Indeed, he went further and installed two parsonages: one for the English community on the western bank of the Buffalo River and another for the German military community now established at Panmure on the eastern bank.

The first minister to the English community was the Reverend Joseph Willson who was transferred from Post Retief. Rudolph von Hube, a German-speaking Pole, was appointed to minister to the Germans.

Little is known of Reverend Willson, and his sojourn at East London was very brief because he was murdered while on his way to conduct a Sunday service.

His parish included the troops quartered at the military posts within the East London district. One afternoon late in February 1858, only six months after his arrival, he set out on foot for Fort Pato where he intended to preach.

He was attacked and murdered somewhere in the vicinity of Fort Grey, although his absence was not noticed until the following Sunday when "serious apprehensions" began to arise and the police at East London were ordered out on a search.

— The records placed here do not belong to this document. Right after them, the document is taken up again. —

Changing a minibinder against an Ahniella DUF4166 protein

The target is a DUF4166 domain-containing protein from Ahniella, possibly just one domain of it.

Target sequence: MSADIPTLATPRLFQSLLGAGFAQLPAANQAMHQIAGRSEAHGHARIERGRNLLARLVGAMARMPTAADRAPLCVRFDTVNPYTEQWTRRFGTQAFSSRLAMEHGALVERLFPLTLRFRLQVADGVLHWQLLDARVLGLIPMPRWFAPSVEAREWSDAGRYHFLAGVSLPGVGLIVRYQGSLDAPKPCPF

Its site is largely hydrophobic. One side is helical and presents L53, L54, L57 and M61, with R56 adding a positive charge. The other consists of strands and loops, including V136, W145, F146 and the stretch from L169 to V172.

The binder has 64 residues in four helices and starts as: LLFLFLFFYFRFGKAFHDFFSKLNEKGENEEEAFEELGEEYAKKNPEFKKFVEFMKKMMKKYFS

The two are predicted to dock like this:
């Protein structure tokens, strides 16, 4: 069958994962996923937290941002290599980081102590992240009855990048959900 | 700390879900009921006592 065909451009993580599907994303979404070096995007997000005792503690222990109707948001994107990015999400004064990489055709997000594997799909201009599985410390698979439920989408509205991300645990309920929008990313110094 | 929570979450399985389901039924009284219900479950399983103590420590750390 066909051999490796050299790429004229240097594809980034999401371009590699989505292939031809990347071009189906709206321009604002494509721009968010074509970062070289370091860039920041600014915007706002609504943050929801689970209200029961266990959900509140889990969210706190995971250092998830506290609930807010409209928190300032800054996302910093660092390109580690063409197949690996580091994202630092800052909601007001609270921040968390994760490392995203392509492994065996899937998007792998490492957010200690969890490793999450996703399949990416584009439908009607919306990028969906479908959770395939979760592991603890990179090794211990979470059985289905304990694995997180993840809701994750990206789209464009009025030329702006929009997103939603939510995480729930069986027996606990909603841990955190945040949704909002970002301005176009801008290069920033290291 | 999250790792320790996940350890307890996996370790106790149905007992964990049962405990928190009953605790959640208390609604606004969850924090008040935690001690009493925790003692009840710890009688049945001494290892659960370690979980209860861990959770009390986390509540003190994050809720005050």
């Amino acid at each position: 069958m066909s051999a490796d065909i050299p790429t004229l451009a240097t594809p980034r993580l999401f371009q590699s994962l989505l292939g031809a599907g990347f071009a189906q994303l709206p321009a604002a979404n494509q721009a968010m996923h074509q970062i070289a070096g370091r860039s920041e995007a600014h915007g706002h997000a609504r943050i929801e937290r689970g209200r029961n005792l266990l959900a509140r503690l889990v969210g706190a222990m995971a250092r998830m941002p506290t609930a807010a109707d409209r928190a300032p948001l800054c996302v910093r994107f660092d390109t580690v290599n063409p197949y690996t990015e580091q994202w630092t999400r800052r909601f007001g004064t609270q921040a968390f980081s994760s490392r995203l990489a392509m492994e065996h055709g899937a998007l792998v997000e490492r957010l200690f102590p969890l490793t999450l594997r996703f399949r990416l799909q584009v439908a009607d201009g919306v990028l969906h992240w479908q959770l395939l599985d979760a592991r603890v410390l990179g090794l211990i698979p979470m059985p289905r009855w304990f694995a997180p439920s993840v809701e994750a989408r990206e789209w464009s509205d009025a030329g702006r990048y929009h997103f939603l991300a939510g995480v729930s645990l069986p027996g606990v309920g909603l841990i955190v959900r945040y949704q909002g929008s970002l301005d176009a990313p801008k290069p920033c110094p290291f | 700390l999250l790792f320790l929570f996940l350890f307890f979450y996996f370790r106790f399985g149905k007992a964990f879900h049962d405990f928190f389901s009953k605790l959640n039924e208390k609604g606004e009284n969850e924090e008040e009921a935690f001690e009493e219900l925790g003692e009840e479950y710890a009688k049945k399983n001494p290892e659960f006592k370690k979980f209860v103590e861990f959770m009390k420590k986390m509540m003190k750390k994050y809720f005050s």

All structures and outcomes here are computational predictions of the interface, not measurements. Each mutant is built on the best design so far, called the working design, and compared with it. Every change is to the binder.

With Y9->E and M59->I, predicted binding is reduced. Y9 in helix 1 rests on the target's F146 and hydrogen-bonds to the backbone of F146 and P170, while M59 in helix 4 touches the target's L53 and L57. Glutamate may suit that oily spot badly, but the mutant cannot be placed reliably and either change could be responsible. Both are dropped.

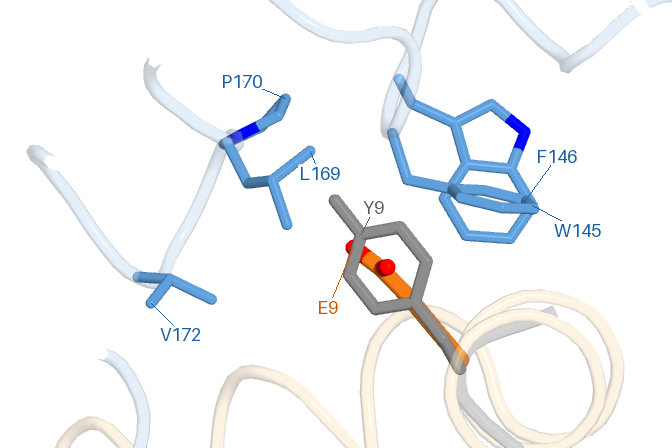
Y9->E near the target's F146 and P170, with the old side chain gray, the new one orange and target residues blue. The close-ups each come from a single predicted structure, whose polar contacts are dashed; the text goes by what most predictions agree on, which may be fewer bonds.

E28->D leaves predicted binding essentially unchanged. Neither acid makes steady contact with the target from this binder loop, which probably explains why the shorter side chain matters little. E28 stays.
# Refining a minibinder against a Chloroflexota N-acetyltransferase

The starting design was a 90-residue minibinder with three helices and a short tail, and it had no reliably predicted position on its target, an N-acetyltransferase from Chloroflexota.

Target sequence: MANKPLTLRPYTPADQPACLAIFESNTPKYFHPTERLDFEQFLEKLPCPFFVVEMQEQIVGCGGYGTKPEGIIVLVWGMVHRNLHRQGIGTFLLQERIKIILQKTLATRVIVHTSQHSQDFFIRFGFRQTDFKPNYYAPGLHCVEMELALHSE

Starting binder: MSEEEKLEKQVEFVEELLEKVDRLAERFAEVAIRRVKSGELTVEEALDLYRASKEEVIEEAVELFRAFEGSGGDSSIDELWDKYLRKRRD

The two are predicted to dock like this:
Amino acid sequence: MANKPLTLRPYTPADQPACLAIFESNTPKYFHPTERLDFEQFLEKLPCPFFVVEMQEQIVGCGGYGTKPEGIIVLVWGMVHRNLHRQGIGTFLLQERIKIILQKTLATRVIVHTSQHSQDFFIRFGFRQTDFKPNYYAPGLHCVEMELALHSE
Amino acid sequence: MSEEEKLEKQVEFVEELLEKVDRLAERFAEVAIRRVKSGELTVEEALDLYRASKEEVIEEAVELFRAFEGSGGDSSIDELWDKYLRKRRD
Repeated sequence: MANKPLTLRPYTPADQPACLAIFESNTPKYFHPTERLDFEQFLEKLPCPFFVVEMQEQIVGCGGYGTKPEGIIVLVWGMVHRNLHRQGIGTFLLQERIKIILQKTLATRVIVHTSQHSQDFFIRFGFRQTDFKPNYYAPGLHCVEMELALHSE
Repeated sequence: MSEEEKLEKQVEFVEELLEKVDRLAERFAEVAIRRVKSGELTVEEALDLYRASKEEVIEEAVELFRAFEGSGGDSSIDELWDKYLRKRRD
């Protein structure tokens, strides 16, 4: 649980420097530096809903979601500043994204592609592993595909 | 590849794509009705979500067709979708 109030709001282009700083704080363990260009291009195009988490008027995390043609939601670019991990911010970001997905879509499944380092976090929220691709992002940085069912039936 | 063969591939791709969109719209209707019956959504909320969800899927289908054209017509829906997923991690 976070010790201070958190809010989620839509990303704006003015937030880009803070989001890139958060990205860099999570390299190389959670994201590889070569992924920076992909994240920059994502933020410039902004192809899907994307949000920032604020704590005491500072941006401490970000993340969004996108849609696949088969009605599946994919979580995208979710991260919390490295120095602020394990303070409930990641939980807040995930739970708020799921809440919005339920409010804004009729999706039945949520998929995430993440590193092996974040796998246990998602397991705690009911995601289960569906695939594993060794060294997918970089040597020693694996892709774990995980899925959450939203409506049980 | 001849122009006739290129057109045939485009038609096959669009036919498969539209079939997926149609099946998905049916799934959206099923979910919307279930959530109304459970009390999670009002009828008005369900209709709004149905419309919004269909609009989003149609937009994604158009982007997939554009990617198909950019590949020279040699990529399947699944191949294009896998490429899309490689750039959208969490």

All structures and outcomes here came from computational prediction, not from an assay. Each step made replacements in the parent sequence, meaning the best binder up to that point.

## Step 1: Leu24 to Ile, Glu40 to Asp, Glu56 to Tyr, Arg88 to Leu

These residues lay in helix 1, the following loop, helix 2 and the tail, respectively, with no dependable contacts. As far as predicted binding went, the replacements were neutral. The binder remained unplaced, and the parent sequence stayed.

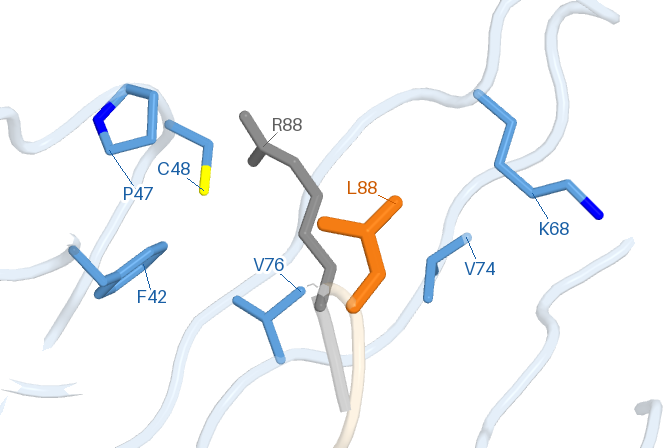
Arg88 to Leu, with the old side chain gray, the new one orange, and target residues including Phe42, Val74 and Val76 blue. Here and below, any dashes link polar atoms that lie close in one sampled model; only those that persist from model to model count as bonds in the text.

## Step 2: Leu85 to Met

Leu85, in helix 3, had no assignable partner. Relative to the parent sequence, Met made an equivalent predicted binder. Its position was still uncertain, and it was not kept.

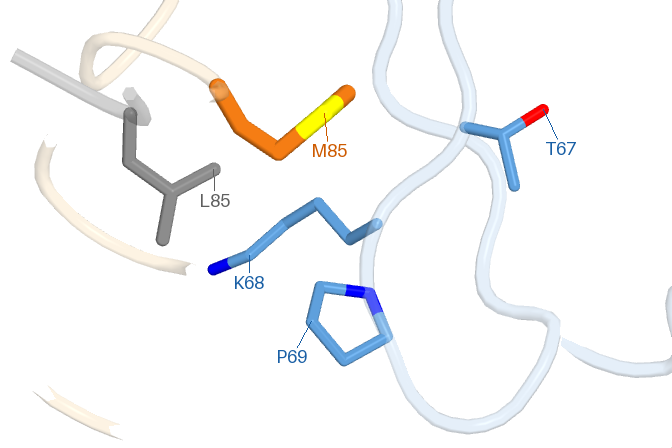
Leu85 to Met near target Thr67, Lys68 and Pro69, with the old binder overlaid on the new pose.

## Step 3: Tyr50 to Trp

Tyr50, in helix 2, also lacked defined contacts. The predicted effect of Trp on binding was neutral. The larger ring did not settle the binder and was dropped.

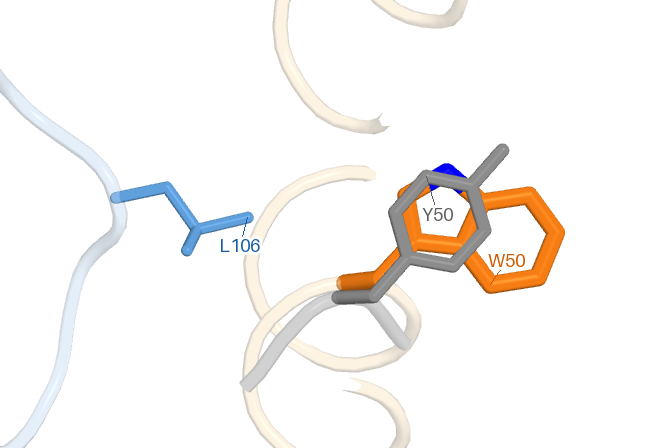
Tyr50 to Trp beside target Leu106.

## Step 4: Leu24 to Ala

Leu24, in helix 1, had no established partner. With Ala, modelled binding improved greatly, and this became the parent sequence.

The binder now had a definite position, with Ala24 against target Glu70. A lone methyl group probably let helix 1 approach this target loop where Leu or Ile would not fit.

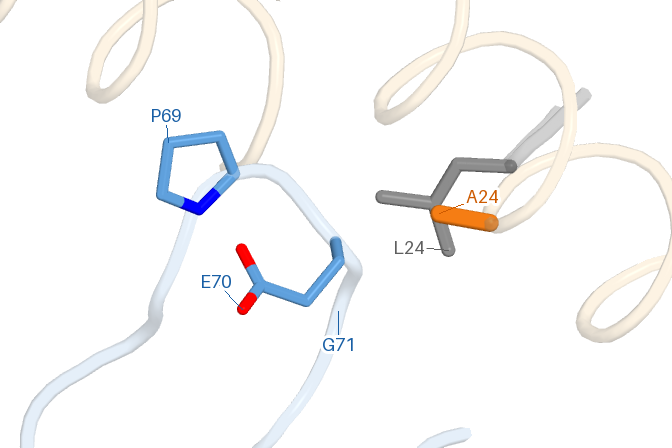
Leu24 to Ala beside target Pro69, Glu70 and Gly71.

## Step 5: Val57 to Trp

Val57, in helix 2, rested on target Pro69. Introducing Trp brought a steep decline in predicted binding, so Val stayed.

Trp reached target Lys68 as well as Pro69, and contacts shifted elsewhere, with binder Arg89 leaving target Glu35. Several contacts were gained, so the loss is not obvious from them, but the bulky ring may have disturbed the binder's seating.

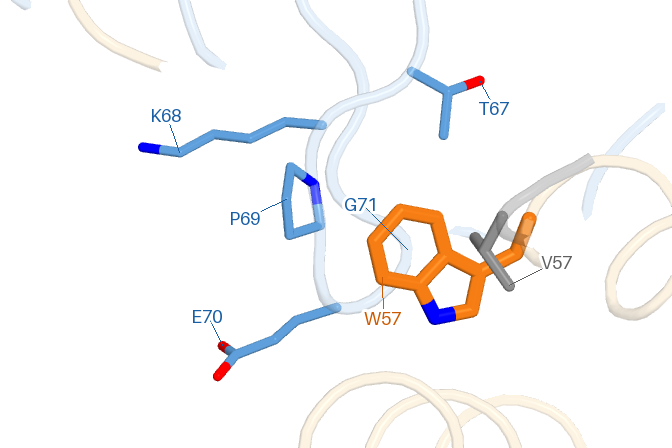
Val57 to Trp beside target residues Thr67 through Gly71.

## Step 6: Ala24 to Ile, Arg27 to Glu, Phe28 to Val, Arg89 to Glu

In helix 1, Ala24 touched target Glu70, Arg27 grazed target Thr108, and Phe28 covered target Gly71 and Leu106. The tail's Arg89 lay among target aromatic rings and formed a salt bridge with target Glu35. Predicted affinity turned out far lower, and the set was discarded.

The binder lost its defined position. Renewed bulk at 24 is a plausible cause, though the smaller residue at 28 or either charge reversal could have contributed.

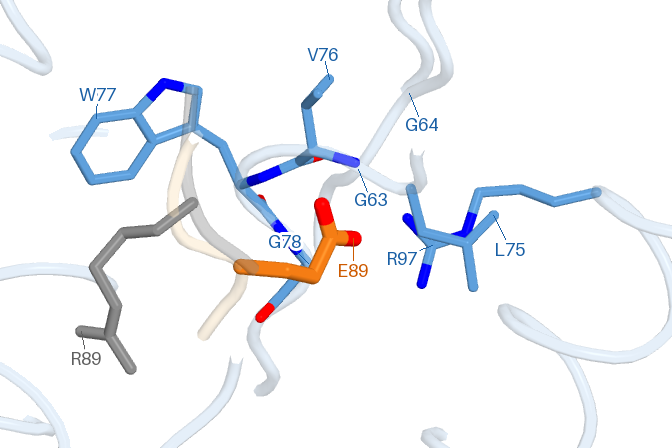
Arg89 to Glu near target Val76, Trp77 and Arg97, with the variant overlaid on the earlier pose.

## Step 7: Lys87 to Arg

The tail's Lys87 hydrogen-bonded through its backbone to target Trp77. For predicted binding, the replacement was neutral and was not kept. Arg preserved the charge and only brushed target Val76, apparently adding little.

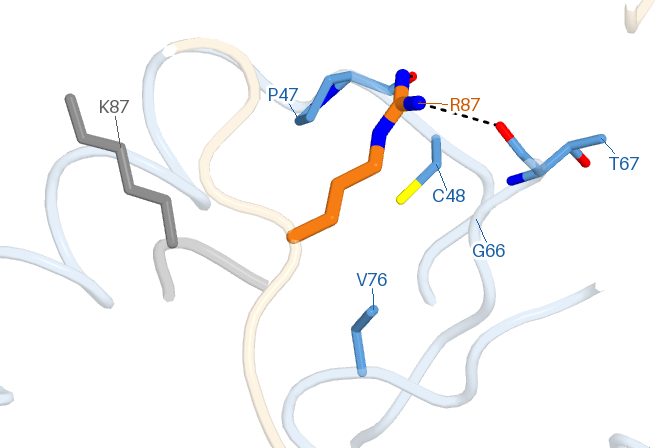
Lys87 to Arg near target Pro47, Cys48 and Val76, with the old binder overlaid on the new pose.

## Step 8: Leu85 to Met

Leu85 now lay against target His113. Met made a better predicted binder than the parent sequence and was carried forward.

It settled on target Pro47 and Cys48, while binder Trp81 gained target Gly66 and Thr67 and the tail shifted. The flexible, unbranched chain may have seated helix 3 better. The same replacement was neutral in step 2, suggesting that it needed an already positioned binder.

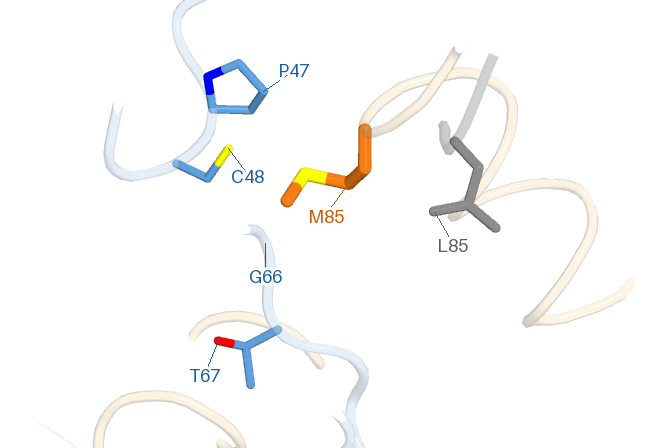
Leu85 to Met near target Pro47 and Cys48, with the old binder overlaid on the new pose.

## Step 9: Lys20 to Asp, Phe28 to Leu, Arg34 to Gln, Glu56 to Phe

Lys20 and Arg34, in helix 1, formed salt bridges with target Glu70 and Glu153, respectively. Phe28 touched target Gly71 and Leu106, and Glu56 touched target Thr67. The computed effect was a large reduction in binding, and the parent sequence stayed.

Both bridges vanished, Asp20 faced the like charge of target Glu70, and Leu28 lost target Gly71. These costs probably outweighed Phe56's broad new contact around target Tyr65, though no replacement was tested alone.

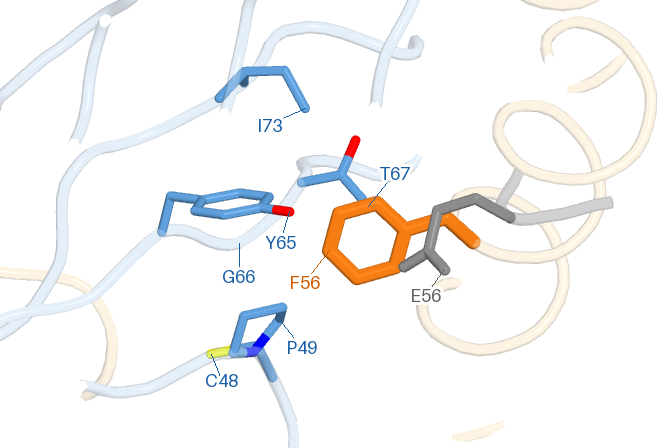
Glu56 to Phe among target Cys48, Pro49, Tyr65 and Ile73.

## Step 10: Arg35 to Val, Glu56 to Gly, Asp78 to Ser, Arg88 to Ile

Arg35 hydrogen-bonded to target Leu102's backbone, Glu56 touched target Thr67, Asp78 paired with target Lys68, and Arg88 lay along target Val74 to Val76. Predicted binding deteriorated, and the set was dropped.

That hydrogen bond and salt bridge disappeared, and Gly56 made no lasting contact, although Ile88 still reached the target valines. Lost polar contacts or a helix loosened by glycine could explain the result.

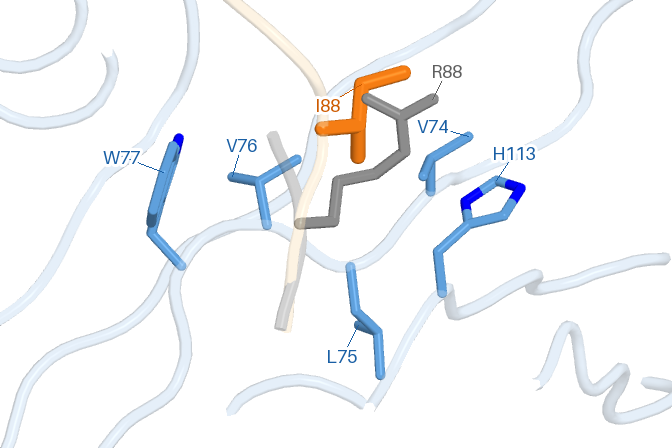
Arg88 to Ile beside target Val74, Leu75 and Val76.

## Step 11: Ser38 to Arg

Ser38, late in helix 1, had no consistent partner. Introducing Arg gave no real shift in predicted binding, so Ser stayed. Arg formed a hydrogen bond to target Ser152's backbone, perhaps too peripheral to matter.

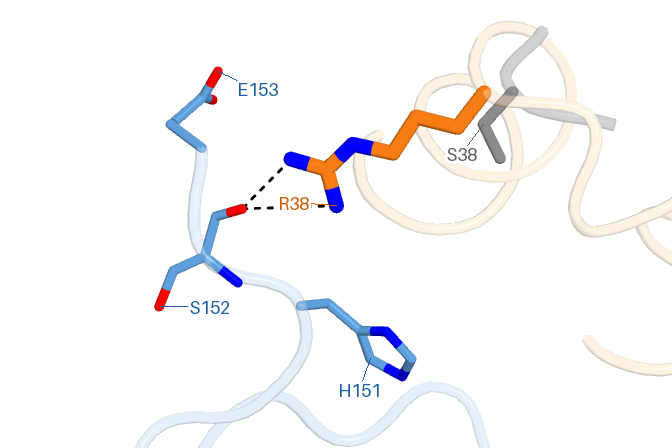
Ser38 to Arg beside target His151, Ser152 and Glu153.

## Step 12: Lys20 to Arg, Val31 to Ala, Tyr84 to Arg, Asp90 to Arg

They found his remains only ten days after the murder. His head had been fractured and there were two spear wounds in his back, although his body was already so badly decomposed that he was recognisable purely by his clothes.

The murder was officially linked to the general state of unrest which existed in British Kaffraria as a result of the Cattle Killing frenzy and its aftermath.

There was, said the Chief Commissioner, so strong a feeling of "irritation and disaffection" among the amaXhosa that no White person, on foot and unarmed, could travel in safety.

Lieutenant Colonel John Maclean immediately put out a reward of 100 for any information leading to the capture of the murderers and consequently three men were arrested.

They were quickly put on trial, found guilty and sentenced to death, but would languish in the prison cells at East London for more than a year awaiting their execution because the authorities were not certain that all three had indeed participated in the crime.

Ultimately, the British Kaffrarian authorities commuted the death sentences to ones of imprisonment because of the uncertainly as to the prisoners' degree of guilt.